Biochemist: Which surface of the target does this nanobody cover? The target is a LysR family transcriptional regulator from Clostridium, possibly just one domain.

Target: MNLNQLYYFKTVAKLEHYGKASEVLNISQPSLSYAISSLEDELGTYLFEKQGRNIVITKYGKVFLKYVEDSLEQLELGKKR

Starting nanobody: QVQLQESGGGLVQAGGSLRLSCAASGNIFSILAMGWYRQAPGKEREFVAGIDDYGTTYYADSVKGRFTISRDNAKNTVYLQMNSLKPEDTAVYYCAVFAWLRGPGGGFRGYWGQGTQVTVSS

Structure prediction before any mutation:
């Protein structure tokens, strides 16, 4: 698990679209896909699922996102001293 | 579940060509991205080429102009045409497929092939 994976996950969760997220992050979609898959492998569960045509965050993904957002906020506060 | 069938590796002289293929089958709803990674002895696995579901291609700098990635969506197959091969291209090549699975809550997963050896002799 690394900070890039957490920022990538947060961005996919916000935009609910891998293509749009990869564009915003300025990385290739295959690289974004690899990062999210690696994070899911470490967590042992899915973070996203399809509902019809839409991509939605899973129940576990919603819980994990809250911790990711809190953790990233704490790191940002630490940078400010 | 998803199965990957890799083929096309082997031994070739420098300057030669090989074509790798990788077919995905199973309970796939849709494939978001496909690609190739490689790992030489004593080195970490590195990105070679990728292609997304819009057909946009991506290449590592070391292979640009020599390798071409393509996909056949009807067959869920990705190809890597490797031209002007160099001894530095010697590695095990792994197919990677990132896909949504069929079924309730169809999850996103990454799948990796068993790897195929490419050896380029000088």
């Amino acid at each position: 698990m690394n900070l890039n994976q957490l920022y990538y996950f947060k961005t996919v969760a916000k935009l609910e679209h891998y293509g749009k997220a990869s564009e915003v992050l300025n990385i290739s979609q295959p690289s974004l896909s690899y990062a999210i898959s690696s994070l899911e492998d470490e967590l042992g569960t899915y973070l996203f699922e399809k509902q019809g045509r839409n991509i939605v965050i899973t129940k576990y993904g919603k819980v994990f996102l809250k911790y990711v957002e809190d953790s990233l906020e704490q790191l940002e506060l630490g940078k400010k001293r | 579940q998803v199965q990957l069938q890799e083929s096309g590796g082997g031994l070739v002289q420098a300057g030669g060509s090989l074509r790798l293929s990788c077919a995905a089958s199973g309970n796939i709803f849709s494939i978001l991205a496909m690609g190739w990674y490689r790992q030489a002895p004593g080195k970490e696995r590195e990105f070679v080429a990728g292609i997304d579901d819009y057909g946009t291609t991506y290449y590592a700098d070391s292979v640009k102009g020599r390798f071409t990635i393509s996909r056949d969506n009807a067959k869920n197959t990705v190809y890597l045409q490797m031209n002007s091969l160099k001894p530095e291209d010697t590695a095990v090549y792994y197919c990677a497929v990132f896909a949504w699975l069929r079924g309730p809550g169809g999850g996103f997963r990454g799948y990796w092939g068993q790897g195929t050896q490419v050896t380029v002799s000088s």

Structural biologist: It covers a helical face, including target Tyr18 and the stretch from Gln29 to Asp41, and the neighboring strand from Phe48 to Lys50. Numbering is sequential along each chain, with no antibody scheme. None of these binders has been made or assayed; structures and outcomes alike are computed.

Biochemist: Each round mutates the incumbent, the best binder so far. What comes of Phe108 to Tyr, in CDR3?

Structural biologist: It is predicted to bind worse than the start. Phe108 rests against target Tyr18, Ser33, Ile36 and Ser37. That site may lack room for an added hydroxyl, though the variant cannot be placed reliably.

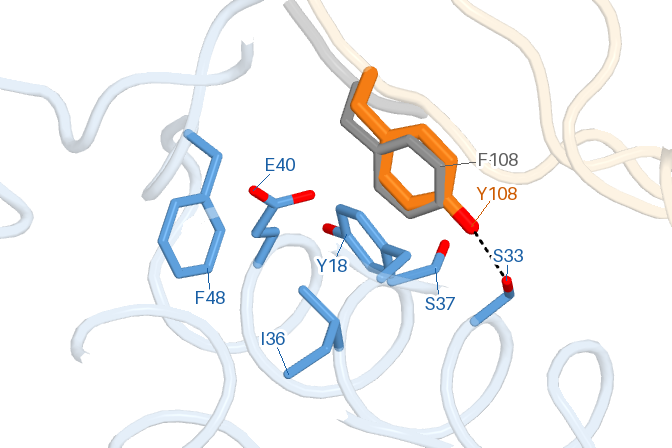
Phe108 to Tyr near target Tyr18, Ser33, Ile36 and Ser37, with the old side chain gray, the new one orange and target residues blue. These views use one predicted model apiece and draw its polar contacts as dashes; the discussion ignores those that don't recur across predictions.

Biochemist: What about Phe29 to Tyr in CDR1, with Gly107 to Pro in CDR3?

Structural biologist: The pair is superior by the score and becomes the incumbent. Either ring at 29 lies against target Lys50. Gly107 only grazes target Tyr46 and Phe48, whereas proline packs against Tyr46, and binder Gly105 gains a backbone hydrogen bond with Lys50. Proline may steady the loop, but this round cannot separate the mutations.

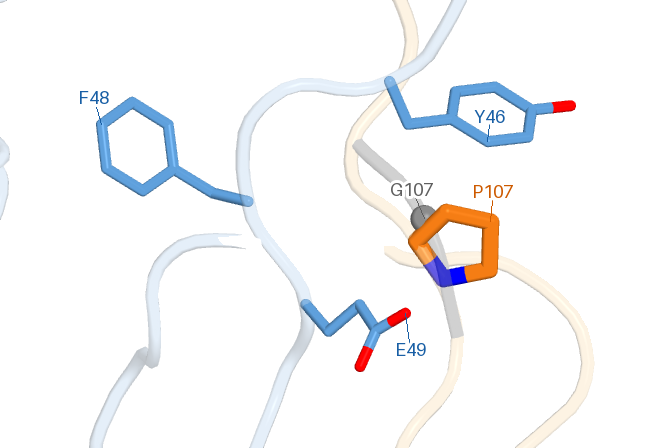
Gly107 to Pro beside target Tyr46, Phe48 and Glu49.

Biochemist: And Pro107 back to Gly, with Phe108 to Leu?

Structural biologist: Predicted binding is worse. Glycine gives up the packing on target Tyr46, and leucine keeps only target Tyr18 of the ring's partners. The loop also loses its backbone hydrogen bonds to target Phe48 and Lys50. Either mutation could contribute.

§

§ **TASK DETAILS**
Scan the data above. Return every line with "What" in it.

§ **RESULT**
Biochemist: Each round mutates the incumbent, the best binder so far. What comes of Phe108 to Tyr, in CDR3?
Biochemist: What about Phe29 to Tyr in CDR1, with Gly107 to Pro in CDR3?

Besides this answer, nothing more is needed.